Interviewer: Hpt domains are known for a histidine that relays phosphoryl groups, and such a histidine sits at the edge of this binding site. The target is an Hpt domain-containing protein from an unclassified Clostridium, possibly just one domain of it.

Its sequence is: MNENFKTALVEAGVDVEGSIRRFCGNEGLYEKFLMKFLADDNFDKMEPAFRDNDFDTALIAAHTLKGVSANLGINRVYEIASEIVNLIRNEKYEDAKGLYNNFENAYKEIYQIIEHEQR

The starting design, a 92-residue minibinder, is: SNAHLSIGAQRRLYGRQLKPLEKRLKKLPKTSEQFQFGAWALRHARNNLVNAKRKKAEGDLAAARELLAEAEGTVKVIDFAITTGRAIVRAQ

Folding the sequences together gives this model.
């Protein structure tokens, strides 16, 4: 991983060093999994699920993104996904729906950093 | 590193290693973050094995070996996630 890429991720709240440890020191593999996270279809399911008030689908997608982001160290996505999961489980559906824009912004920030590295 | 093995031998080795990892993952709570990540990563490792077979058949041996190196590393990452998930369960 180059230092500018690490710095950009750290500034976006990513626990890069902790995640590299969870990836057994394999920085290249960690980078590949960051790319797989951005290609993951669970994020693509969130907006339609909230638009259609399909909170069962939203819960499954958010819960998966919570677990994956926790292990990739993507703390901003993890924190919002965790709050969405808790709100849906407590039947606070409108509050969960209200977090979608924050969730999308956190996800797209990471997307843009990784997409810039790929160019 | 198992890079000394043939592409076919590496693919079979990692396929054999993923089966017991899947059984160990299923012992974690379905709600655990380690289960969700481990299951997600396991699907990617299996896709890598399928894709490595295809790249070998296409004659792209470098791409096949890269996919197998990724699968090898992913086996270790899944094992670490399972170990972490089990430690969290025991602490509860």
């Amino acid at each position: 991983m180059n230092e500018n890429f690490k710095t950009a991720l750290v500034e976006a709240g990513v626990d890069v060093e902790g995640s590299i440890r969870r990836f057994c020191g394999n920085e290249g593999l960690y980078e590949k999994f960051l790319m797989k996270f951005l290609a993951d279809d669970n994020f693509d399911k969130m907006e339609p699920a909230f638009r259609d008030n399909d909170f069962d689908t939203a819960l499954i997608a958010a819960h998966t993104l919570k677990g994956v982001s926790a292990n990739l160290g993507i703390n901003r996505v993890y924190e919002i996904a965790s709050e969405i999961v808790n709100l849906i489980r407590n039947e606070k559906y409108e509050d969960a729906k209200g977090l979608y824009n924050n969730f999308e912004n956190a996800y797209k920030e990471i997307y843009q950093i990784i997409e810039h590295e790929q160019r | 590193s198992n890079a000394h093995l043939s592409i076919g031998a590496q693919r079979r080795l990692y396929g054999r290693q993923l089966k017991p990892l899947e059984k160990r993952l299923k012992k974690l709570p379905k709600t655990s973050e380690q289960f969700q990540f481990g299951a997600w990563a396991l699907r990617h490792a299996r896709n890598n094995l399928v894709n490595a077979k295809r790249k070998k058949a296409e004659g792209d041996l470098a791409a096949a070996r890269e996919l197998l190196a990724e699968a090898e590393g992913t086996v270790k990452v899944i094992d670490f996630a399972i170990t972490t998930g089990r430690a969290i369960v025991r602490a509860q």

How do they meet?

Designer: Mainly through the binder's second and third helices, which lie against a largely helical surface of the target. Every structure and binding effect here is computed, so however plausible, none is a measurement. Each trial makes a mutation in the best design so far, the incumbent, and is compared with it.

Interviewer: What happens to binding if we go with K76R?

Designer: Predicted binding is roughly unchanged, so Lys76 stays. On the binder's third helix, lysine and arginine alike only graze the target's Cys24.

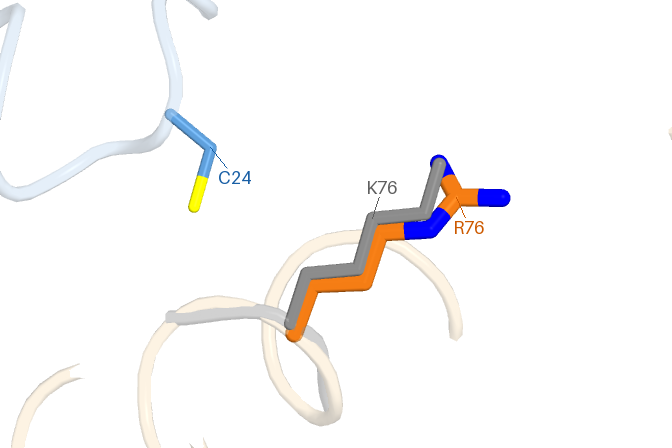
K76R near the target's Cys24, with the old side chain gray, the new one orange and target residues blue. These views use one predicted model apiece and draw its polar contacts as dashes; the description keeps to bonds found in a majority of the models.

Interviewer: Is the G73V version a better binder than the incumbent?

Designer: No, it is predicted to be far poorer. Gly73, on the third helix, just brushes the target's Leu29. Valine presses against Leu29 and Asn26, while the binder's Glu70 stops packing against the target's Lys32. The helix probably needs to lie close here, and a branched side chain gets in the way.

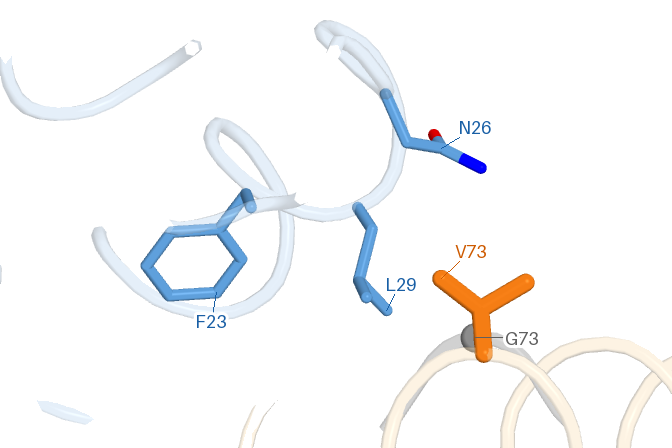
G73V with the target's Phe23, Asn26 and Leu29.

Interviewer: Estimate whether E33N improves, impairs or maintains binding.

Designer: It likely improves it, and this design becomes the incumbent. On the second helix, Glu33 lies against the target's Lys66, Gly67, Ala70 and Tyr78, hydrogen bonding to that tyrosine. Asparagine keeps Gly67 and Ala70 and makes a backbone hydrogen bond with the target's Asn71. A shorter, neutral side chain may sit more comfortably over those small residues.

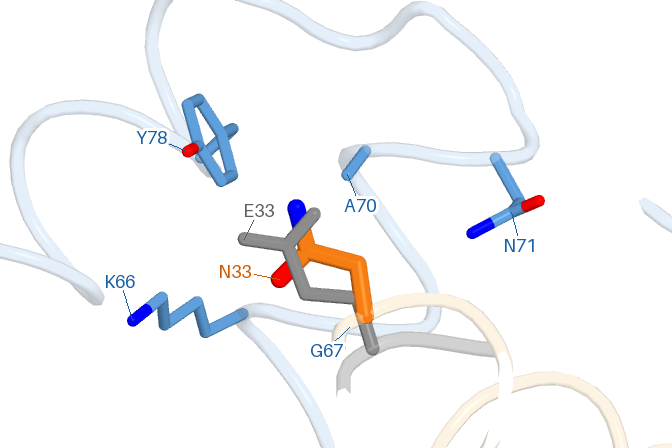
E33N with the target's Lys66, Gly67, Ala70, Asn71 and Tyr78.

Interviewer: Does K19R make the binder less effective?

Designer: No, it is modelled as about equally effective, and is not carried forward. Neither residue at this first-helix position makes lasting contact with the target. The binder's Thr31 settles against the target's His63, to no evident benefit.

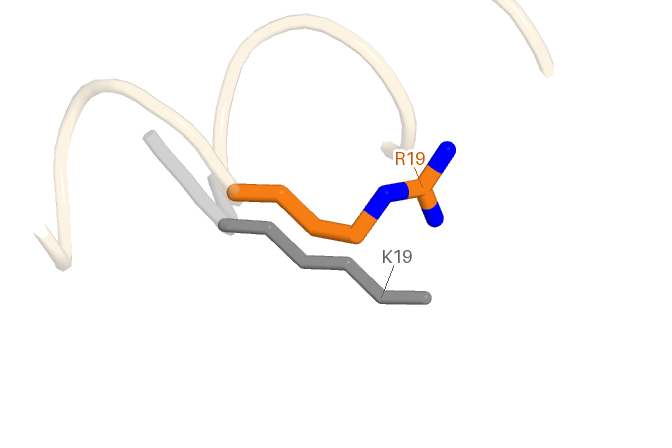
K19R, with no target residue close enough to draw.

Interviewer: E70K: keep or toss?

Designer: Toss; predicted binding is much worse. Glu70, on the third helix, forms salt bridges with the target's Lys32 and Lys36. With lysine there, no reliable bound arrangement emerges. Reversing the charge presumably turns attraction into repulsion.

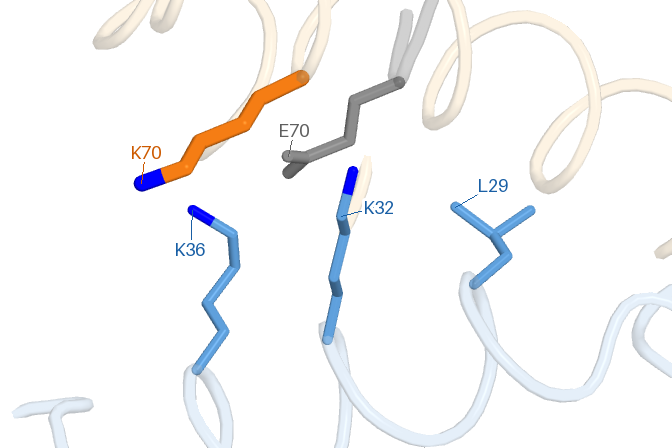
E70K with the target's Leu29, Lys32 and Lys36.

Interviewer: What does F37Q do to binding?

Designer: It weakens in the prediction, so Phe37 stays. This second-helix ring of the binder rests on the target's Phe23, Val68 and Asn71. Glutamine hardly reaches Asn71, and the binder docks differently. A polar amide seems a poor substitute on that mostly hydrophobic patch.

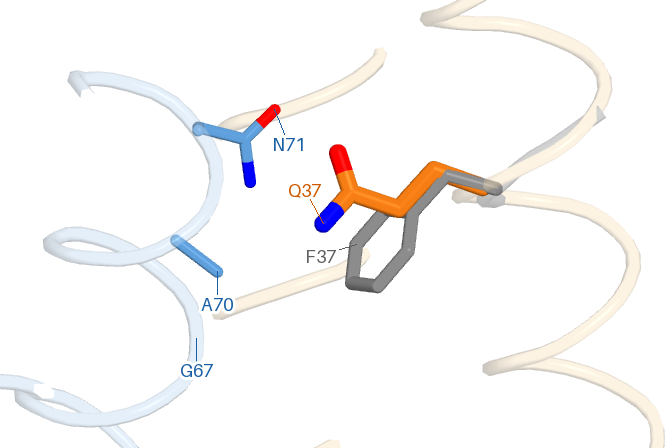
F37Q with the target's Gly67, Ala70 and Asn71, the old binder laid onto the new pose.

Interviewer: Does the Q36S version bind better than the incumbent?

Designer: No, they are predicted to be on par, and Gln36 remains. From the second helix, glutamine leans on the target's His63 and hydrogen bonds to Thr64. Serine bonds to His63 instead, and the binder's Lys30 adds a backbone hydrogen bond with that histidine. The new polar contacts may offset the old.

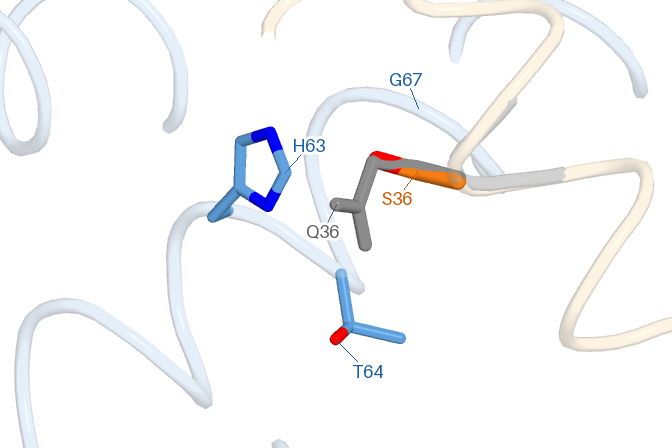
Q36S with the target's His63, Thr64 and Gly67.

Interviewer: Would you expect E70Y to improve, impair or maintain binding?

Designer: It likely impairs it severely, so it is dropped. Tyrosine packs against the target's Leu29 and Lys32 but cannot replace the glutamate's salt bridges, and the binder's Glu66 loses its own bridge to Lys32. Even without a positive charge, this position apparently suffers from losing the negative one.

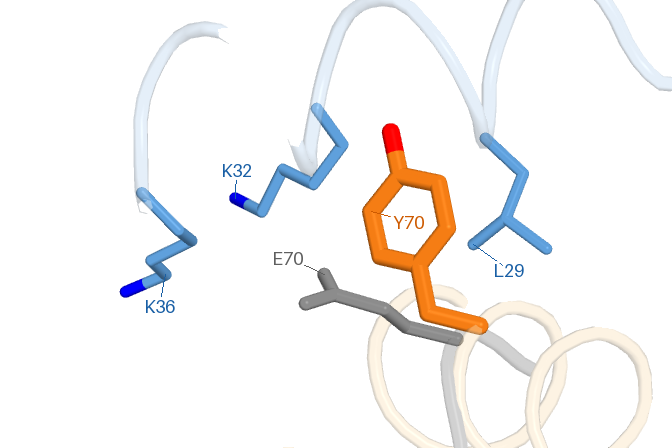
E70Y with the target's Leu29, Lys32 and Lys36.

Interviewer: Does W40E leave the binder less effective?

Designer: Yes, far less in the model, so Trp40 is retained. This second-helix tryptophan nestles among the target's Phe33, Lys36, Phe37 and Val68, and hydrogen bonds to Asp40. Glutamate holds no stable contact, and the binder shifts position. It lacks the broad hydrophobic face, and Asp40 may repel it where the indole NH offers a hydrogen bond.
━━━━━━━━━━━━━━━━
# EXERCISE DESCRIPTION
Starting with the line above that holds "Designer: It likely improves", restate each line word for word up to and including the line that holds "E33N with the". Drop the pictures.

# ANSWER BOX
Designer: It likely improves it, and this design becomes the incumbent. On the second helix, Glu33 lies against the target's Lys66, Gly67, Ala70 and Tyr78, hydrogen bonding to that tyrosine. Asparagine keeps Gly67 and Ala70 and makes a backbone hydrogen bond with the target's Asn71. A shorter, neutral side chain may sit more comfortably over those small residues.

E33N with the target's Lys66, Gly67, Ala70, Asn71 and Tyr78.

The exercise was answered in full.